Were I lucky I’d someone whom I could call and commiserate with when I blow two tires simultaneously in the Sears parking lot. Someone who knew the dialogue of Chris Farley's best SNL skits, who pokes fun at the women on the dating sites who strained the parameters of the phrase "a few extra pounds". Someone who wondered like me why Ambrose Bierce's body was never found, someone who burdened me like a print avatar to which I owed my fans to return to over and over: the Slats Grobnik to my Mike Royko, the Kilgore Trout to my Vonnegut, the Dean Moriarty on the road, the Doctor Gonzo fearing and loathing in Vegas.

"O Johnny Deep was so good in that movie about Las Vegas" she blurted out, "and your name is Johnny too!"

I asked her if she had seen the much superior Hunter S Thompson bio pic "Where the Buffalo Roam" and she said that she didn't like nature films.

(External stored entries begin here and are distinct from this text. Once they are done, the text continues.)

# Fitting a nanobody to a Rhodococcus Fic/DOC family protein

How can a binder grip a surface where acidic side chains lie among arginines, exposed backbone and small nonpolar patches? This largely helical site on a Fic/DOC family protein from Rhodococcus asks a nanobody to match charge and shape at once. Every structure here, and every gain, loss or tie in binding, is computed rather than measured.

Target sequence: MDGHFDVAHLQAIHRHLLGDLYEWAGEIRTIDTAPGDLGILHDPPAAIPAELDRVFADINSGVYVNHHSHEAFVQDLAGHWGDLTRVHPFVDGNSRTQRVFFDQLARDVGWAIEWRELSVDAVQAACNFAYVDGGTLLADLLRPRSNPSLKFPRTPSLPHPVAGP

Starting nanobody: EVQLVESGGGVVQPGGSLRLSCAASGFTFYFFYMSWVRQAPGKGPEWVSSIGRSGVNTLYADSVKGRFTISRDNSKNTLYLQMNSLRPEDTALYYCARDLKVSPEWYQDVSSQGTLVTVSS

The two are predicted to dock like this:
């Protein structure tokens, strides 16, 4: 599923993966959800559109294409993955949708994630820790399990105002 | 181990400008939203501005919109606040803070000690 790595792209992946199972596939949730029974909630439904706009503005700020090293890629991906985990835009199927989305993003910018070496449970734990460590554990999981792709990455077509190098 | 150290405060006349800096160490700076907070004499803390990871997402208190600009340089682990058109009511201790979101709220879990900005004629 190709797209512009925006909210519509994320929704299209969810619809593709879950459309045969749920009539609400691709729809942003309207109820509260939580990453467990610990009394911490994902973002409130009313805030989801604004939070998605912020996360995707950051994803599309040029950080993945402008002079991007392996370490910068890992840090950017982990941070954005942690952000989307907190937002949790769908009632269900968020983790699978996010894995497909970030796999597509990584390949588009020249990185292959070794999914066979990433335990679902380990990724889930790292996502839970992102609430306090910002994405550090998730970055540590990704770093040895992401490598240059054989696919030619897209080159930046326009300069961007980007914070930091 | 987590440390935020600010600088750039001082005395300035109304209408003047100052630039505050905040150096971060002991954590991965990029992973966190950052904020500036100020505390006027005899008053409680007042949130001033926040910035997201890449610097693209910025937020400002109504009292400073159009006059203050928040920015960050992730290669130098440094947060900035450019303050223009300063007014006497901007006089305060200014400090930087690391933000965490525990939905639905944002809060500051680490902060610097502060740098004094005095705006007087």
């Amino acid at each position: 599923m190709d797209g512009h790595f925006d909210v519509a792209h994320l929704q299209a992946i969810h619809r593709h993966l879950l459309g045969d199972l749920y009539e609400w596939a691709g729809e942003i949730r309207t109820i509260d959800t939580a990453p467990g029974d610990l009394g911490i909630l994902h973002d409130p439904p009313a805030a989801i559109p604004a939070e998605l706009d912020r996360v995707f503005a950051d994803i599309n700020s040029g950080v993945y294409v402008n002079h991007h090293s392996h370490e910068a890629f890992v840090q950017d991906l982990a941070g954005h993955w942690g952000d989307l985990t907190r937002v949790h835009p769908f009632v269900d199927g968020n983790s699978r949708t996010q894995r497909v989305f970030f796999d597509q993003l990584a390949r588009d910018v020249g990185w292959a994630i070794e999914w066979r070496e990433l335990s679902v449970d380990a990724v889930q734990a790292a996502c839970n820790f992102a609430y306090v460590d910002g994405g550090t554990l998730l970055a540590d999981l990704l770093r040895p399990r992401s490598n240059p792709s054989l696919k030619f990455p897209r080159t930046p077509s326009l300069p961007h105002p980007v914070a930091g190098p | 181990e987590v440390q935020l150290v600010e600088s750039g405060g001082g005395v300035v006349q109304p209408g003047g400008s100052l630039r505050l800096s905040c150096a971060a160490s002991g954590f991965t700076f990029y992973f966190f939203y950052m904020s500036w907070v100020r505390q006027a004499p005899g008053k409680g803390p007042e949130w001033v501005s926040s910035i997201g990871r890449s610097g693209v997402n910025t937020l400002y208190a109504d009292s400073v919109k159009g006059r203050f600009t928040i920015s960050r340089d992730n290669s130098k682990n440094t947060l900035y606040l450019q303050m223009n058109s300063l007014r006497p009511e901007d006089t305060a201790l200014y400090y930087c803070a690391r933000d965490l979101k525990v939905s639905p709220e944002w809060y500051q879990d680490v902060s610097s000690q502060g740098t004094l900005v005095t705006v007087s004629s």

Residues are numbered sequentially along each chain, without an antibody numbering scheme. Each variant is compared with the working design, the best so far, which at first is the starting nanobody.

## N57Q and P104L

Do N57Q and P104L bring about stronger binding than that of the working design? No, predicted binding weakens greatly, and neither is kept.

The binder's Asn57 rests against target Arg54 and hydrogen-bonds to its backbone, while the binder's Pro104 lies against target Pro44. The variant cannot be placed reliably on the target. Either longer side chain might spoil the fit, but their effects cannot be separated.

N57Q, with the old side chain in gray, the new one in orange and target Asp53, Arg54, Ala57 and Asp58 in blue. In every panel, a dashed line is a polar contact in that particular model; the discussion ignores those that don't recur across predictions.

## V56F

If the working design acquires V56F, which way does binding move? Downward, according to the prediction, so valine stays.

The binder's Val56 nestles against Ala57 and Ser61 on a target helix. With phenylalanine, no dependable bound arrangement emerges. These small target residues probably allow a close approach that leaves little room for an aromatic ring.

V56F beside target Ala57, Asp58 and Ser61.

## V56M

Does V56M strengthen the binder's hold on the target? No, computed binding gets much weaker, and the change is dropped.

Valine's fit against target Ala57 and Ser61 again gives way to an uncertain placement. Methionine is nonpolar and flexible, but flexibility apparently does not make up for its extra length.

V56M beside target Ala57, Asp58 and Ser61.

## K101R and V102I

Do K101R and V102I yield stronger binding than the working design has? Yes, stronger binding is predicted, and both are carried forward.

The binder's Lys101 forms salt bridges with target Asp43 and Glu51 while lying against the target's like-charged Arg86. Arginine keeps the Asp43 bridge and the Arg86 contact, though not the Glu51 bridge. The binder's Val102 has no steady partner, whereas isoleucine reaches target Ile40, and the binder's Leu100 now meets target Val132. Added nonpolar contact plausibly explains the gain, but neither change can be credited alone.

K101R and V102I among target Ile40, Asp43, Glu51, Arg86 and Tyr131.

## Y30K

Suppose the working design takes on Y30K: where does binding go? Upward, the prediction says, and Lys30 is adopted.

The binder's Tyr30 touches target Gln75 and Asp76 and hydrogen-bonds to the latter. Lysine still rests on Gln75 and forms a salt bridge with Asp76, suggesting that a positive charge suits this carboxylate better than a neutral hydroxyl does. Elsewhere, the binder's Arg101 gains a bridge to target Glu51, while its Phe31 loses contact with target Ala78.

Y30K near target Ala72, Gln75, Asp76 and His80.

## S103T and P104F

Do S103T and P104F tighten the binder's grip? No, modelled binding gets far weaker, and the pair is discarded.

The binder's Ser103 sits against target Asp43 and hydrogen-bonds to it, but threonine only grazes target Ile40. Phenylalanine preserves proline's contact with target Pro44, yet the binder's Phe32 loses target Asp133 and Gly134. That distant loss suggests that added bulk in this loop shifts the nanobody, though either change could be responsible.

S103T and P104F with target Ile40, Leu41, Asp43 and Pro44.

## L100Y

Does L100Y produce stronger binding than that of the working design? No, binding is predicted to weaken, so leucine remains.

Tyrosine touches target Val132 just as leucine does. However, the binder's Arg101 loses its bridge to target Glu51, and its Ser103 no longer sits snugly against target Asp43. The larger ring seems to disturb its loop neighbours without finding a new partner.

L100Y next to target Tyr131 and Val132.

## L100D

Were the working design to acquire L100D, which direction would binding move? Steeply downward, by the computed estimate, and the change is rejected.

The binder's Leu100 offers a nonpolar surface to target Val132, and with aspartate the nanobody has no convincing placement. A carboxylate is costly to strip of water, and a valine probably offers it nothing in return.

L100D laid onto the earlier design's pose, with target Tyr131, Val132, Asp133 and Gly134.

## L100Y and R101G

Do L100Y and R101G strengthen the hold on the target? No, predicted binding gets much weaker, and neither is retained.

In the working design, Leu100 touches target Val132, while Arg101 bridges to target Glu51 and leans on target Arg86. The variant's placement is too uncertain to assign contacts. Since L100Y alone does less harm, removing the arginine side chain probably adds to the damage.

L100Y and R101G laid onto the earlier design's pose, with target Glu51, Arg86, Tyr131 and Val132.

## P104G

And at that moment she reached into her purse and she suddenly screamed “ow!” because she had inadvertently stabbed herself with the point of a sharpened pencil, and I waited for it and waited for it and I wasn't disappointed when she keened "O my god now I'm gonna get lead poisoning".

From then her babbling became just that, running on and on about watching "Dancing With the Stars" and the new shoes she just bought and the best tomatoes to put into gazpacho and the blah blah blah like lukewarm mashed potatoes being poured into ears. So I closed my eyes and the white noise of her voice was got softer and softer as if she was moving away and I opened my eyes to see if she had moved away.

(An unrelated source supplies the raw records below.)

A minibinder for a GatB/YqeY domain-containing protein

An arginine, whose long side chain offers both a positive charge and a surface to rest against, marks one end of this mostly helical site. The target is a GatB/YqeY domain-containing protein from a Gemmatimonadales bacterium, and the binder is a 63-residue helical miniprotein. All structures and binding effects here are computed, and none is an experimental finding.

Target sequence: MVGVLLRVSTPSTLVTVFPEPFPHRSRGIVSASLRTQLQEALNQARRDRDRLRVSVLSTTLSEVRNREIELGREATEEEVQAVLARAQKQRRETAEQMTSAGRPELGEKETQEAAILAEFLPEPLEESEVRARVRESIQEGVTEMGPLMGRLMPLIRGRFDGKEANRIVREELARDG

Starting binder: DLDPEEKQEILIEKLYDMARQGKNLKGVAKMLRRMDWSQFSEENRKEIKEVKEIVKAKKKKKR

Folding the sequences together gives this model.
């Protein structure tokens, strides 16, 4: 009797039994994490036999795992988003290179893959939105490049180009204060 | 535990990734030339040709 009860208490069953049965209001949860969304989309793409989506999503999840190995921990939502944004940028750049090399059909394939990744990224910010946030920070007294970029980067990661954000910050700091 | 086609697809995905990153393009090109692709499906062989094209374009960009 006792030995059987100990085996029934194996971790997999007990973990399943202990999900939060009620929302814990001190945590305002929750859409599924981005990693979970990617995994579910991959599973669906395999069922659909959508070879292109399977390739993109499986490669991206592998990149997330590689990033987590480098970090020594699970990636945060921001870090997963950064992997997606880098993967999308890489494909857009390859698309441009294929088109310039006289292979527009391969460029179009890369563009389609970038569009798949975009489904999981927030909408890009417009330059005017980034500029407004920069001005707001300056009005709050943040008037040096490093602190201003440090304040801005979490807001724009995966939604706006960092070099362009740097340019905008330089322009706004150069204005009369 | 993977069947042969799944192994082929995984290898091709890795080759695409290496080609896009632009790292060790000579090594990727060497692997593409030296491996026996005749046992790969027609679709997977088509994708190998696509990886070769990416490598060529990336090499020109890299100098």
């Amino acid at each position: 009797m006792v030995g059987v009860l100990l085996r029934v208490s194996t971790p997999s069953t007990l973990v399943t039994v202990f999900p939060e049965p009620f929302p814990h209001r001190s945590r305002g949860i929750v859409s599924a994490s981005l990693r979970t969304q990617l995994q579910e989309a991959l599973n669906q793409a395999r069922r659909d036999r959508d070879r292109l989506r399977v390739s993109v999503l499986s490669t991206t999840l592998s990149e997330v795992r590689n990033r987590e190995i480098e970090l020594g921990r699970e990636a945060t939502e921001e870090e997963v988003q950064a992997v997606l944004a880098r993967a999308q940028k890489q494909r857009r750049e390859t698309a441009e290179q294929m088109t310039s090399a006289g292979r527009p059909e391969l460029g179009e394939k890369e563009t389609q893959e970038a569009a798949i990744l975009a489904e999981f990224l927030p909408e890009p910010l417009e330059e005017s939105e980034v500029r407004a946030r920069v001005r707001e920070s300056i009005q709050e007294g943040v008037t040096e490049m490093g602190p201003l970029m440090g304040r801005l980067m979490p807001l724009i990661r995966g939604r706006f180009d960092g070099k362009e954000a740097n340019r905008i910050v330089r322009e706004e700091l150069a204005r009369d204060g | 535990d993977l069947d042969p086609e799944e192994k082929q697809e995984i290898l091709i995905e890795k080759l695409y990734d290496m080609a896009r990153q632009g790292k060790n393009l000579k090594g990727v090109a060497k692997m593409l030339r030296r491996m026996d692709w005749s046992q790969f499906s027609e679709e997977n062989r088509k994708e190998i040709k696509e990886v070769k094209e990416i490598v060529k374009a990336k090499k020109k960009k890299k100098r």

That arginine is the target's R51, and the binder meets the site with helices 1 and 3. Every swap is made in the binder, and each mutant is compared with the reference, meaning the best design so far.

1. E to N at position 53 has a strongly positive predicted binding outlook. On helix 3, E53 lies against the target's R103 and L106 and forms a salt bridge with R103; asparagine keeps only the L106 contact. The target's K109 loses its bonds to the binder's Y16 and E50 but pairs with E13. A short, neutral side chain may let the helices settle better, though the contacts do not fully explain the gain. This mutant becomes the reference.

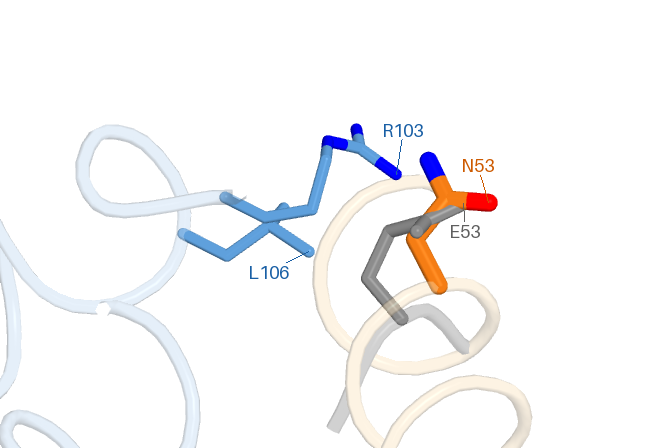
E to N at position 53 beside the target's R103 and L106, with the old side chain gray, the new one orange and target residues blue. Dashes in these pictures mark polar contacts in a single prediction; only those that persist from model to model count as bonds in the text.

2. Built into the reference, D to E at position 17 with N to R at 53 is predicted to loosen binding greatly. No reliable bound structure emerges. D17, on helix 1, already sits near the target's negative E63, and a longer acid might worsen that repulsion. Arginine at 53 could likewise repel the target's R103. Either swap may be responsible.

That moment, I knew then, like so many girls before, that she wasn't the one for me. It was the lightness again, I was still unanchored, was still unhitched and had floated, still in a sitting position out of the gravity and was hovering above the bench. Not high in the air, just a bit above her head level.

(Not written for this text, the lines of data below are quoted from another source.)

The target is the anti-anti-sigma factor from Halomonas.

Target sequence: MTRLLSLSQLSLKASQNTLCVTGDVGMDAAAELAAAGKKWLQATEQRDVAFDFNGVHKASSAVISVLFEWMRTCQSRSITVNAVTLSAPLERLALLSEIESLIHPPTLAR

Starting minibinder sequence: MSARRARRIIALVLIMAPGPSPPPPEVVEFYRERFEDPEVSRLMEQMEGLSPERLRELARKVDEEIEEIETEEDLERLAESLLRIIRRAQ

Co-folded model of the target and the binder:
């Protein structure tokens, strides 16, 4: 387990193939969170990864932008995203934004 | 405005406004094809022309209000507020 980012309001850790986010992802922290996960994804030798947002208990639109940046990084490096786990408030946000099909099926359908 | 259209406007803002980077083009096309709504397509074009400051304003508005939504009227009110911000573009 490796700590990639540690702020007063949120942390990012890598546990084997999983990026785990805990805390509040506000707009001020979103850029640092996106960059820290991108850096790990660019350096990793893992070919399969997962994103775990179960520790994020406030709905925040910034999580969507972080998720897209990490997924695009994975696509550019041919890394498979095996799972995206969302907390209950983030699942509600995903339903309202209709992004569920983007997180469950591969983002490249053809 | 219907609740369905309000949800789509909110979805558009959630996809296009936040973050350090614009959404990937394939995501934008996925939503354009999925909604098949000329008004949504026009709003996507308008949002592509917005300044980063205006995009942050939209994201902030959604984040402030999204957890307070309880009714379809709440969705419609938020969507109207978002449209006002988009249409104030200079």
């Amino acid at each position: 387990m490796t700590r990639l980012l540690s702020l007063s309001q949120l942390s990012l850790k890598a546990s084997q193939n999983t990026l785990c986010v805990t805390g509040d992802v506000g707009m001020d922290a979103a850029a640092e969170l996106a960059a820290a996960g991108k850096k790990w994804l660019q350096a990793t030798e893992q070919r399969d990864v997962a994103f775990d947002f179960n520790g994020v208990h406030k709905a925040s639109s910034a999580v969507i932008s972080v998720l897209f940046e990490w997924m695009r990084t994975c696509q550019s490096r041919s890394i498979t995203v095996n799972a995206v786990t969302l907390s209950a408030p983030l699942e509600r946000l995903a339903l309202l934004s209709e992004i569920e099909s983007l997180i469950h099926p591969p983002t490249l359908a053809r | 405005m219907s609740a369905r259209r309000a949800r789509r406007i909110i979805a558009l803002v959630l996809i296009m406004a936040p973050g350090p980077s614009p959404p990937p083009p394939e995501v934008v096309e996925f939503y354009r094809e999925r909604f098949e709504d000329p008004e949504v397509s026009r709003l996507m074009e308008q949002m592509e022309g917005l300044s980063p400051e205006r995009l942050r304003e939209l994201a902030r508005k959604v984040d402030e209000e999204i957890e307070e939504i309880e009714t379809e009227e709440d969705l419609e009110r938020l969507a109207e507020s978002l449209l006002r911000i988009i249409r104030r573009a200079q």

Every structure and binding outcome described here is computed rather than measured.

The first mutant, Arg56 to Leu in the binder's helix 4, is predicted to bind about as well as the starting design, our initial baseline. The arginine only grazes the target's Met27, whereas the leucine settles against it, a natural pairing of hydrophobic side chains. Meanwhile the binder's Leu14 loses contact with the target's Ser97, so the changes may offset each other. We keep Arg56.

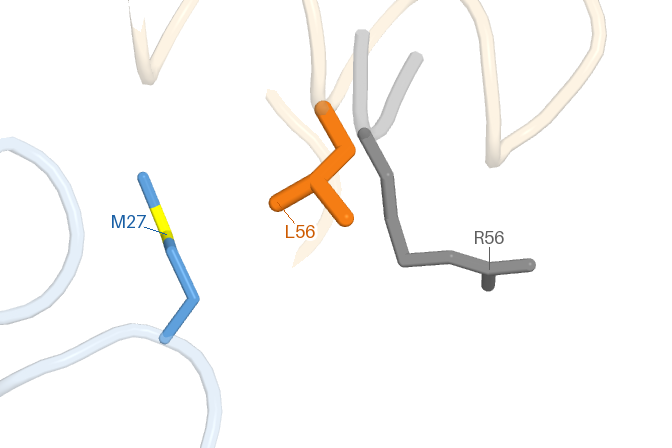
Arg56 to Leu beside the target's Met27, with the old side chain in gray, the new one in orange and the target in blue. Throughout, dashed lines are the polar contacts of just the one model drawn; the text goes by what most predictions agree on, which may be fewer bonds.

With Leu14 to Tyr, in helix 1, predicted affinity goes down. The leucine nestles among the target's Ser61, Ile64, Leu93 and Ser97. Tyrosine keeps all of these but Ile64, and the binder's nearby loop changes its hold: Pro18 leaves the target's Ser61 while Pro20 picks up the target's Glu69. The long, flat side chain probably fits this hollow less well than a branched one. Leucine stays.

Was this the key scene of this movie? "The Unbearable Lightness Of Internet Dating"? Is this explained in the DVD's documentary extra that the scene in which the movie's title is explained without a spoken word is that movie's key scene? But I found myself having to speak.

I called to her, to ask her to give me a hand, to pull me down, to lie and say I made gazpacho too, but the rotating world swept her away from below me.

So I hung there as the world spun by below me and it's a minor miracle that I didn't smash into anything sticking up from the surface of the spinning world as it rolled beneath me: the concrete columns that held up the Fuller-Warren, the Modis Building, the Eiffel Tower flickered past just a few inches from my face, Krakow, Angkor Watt, my left foot knocked of a coconut from a tree on Guam.

I remembered that in her profile it said that she worked in the electronics industry, so when the rotation of the earth brought her back around along the latitudinal meridian above which I hovered, I called down to her asking if she knew anything about building an animatronics radio-controlled swan.

But before she could answer the rotating world took her away again and I just barely missed sideswiping a giraffe as the Serengeti rolled beneath me.